[Records from a collection]
#####

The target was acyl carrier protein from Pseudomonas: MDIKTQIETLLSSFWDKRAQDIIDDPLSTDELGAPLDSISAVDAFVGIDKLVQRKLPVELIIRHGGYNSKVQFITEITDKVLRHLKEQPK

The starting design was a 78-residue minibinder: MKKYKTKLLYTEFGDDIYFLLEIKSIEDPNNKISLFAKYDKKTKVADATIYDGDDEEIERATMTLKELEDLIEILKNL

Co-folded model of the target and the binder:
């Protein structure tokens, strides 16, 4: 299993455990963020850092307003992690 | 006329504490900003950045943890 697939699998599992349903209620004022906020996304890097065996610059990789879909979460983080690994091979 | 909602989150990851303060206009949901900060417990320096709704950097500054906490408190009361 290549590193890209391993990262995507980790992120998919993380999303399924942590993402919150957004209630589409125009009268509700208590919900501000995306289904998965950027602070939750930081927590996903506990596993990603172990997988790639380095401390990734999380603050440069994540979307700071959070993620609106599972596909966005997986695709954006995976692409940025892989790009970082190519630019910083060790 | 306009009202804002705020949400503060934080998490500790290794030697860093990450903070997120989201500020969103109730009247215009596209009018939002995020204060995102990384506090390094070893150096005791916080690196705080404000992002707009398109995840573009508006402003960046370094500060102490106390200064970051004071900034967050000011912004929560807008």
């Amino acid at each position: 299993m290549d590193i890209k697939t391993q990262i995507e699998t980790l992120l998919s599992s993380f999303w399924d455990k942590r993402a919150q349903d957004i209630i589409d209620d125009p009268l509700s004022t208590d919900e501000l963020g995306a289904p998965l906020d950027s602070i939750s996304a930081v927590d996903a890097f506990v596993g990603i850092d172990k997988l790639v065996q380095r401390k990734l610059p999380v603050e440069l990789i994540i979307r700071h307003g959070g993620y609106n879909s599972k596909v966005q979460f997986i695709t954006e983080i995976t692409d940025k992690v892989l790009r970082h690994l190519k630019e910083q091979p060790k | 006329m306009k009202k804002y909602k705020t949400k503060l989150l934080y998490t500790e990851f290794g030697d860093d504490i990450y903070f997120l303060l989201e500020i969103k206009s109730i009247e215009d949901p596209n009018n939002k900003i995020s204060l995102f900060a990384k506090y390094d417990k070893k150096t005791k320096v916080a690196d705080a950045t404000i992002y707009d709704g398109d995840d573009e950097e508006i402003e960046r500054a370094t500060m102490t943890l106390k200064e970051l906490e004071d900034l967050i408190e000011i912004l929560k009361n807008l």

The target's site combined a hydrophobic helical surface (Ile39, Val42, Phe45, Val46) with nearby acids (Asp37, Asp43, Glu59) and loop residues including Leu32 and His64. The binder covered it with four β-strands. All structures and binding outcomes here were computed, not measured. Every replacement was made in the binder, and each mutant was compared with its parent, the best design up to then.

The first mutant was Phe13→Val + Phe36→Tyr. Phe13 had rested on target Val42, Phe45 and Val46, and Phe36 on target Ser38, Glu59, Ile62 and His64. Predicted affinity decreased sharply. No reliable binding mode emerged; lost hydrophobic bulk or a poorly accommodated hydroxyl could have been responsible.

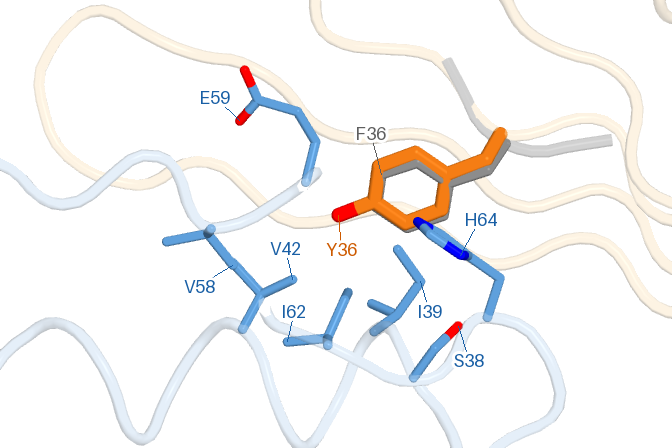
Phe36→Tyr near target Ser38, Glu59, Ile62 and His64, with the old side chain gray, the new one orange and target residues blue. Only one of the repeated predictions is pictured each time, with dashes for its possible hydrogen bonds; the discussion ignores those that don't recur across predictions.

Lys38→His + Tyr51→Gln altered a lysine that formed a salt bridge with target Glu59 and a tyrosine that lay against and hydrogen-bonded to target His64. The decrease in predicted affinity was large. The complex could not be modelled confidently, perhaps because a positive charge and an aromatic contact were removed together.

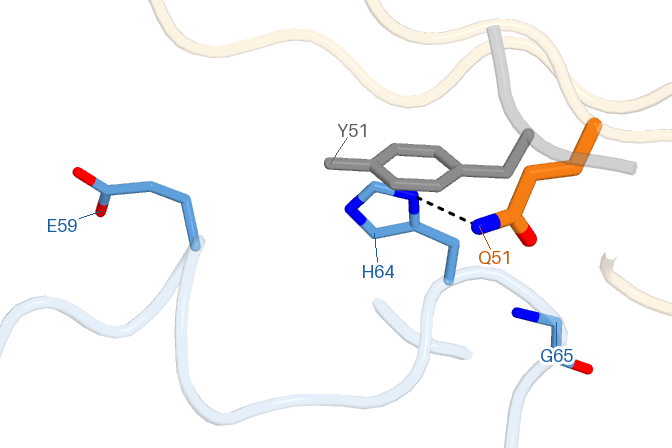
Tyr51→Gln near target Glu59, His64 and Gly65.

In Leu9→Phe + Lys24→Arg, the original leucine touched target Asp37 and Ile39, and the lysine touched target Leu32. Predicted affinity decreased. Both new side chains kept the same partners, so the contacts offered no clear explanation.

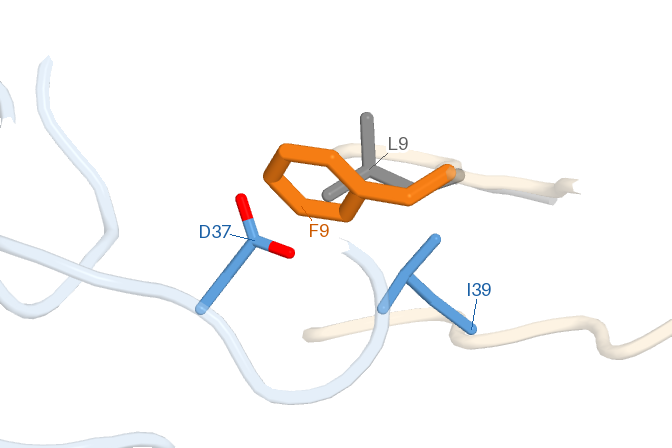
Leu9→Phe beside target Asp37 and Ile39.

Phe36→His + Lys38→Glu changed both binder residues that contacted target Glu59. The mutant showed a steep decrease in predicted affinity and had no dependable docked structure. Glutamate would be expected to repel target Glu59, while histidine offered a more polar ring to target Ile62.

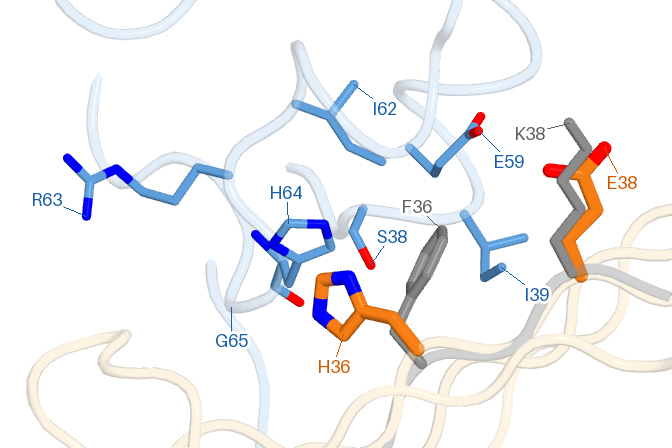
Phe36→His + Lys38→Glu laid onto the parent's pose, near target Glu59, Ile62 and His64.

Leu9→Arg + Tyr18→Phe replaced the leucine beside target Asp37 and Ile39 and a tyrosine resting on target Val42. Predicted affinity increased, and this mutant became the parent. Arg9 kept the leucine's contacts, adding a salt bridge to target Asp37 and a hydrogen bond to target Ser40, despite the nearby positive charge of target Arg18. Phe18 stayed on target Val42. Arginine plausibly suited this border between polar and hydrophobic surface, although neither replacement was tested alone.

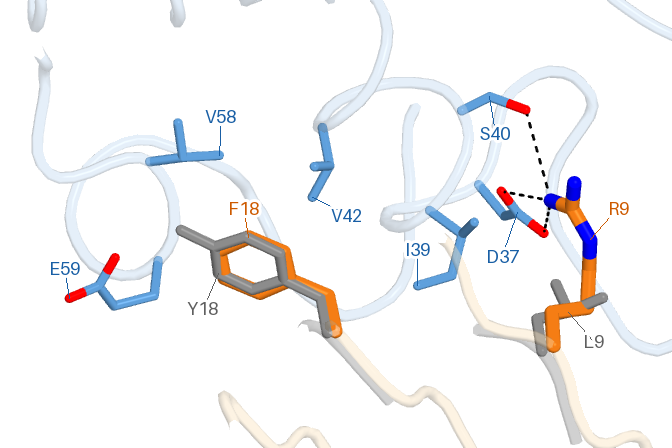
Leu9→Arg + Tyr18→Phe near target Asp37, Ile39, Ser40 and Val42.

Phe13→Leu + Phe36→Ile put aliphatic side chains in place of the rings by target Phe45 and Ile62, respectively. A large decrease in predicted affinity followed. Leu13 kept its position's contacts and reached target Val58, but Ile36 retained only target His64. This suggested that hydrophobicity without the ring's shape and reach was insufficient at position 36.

#####

An exact copy of every entry above is needed, with the pictures left out.

** EXERCISE SOLUTION **
The target was acyl carrier protein from Pseudomonas: MDIKTQIETLLSSFWDKRAQDIIDDPLSTDELGAPLDSISAVDAFVGIDKLVQRKLPVELIIRHGGYNSKVQFITEITDKVLRHLKEQPK

The starting design was a 78-residue minibinder: MKKYKTKLLYTEFGDDIYFLLEIKSIEDPNNKISLFAKYDKKTKVADATIYDGDDEEIERATMTLKELEDLIEILKNL

Co-folded model of the target and the binder:
């Protein structure tokens, strides 16, 4: 299993455990963020850092307003992690 | 006329504490900003950045943890 697939699998599992349903209620004022906020996304890097065996610059990789879909979460983080690994091979 | 909602989150990851303060206009949901900060417990320096709704950097500054906490408190009361 290549590193890209391993990262995507980790992120998919993380999303399924942590993402919150957004209630589409125009009268509700208590919900501000995306289904998965950027602070939750930081927590996903506990596993990603172990997988790639380095401390990734999380603050440069994540979307700071959070993620609106599972596909966005997986695709954006995976692409940025892989790009970082190519630019910083060790 | 306009009202804002705020949400503060934080998490500790290794030697860093990450903070997120989201500020969103109730009247215009596209009018939002995020204060995102990384506090390094070893150096005791916080690196705080404000992002707009398109995840573009508006402003960046370094500060102490106390200064970051004071900034967050000011912004929560807008």
């Amino acid at each position: 299993m290549d590193i890209k697939t391993q990262i995507e699998t980790l992120l998919s599992s993380f999303w399924d455990k942590r993402a919150q349903d957004i209630i589409d209620d125009p009268l509700s004022t208590d919900e501000l963020g995306a289904p998965l906020d950027s602070i939750s996304a930081v927590d996903a890097f506990v596993g990603i850092d172990k997988l790639v065996q380095r401390k990734l610059p999380v603050e440069l990789i994540i979307r700071h307003g959070g993620y609106n879909s599972k596909v966005q979460f997986i695709t954006e983080i995976t692409d940025k992690v892989l790009r970082h690994l190519k630019e910083q091979p060790k | 006329m306009k009202k804002y909602k705020t949400k503060l989150l934080y998490t500790e990851f290794g030697d860093d504490i990450y903070f997120l303060l989201e500020i969103k206009s109730i009247e215009d949901p596209n009018n939002k900003i995020s204060l995102f900060a990384k506090y390094d417990k070893k150096t005791k320096v916080a690196d705080a950045t404000i992002y707009d709704g398109d995840d573009e950097e508006i402003e960046r500054a370094t500060m102490t943890l106390k200064e970051l906490e004071d900034l967050i408190e000011i912004l929560k009361n807008l």

The target's site combined a hydrophobic helical surface (Ile39, Val42, Phe45, Val46) with nearby acids (Asp37, Asp43, Glu59) and loop residues including Leu32 and His64. The binder covered it with four β-strands. All structures and binding outcomes here were computed, not measured. Every replacement was made in the binder, and each mutant was compared with its parent, the best design up to then.

The first mutant was Phe13→Val + Phe36→Tyr. Phe13 had rested on target Val42, Phe45 and Val46, and Phe36 on target Ser38, Glu59, Ile62 and His64. Predicted affinity decreased sharply. No reliable binding mode emerged; lost hydrophobic bulk or a poorly accommodated hydroxyl could have been responsible.

Phe36→Tyr near target Ser38, Glu59, Ile62 and His64, with the old side chain gray, the new one orange and target residues blue. Only one of the repeated predictions is pictured each time, with dashes for its possible hydrogen bonds; the discussion ignores those that don't recur across predictions.

Lys38→His + Tyr51→Gln altered a lysine that formed a salt bridge with target Glu59 and a tyrosine that lay against and hydrogen-bonded to target His64. The decrease in predicted affinity was large. The complex could not be modelled confidently, perhaps because a positive charge and an aromatic contact were removed together.

Tyr51→Gln near target Glu59, His64 and Gly65.

In Leu9→Phe + Lys24→Arg, the original leucine touched target Asp37 and Ile39, and the lysine touched target Leu32. Predicted affinity decreased. Both new side chains kept the same partners, so the contacts offered no clear explanation.

Leu9→Phe beside target Asp37 and Ile39.

Phe36→His + Lys38→Glu changed both binder residues that contacted target Glu59. The mutant showed a steep decrease in predicted affinity and had no dependable docked structure. Glutamate would be expected to repel target Glu59, while histidine offered a more polar ring to target Ile62.

Phe36→His + Lys38→Glu laid onto the parent's pose, near target Glu59, Ile62 and His64.

Leu9→Arg + Tyr18→Phe replaced the leucine beside target Asp37 and Ile39 and a tyrosine resting on target Val42. Predicted affinity increased, and this mutant became the parent. Arg9 kept the leucine's contacts, adding a salt bridge to target Asp37 and a hydrogen bond to target Ser40, despite the nearby positive charge of target Arg18. Phe18 stayed on target Val42. Arginine plausibly suited this border between polar and hydrophobic surface, although neither replacement was tested alone.

Leu9→Arg + Tyr18→Phe near target Asp37, Ile39, Ser40 and Val42.

Phe13→Leu + Phe36→Ile put aliphatic side chains in place of the rings by target Phe45 and Ile62, respectively. A large decrease in predicted affinity followed. Leu13 kept its position's contacts and reached target Val58, but Ile36 retained only target His64. This suggested that hydrophobicity without the ring's shape and reach was insufficient at position 36.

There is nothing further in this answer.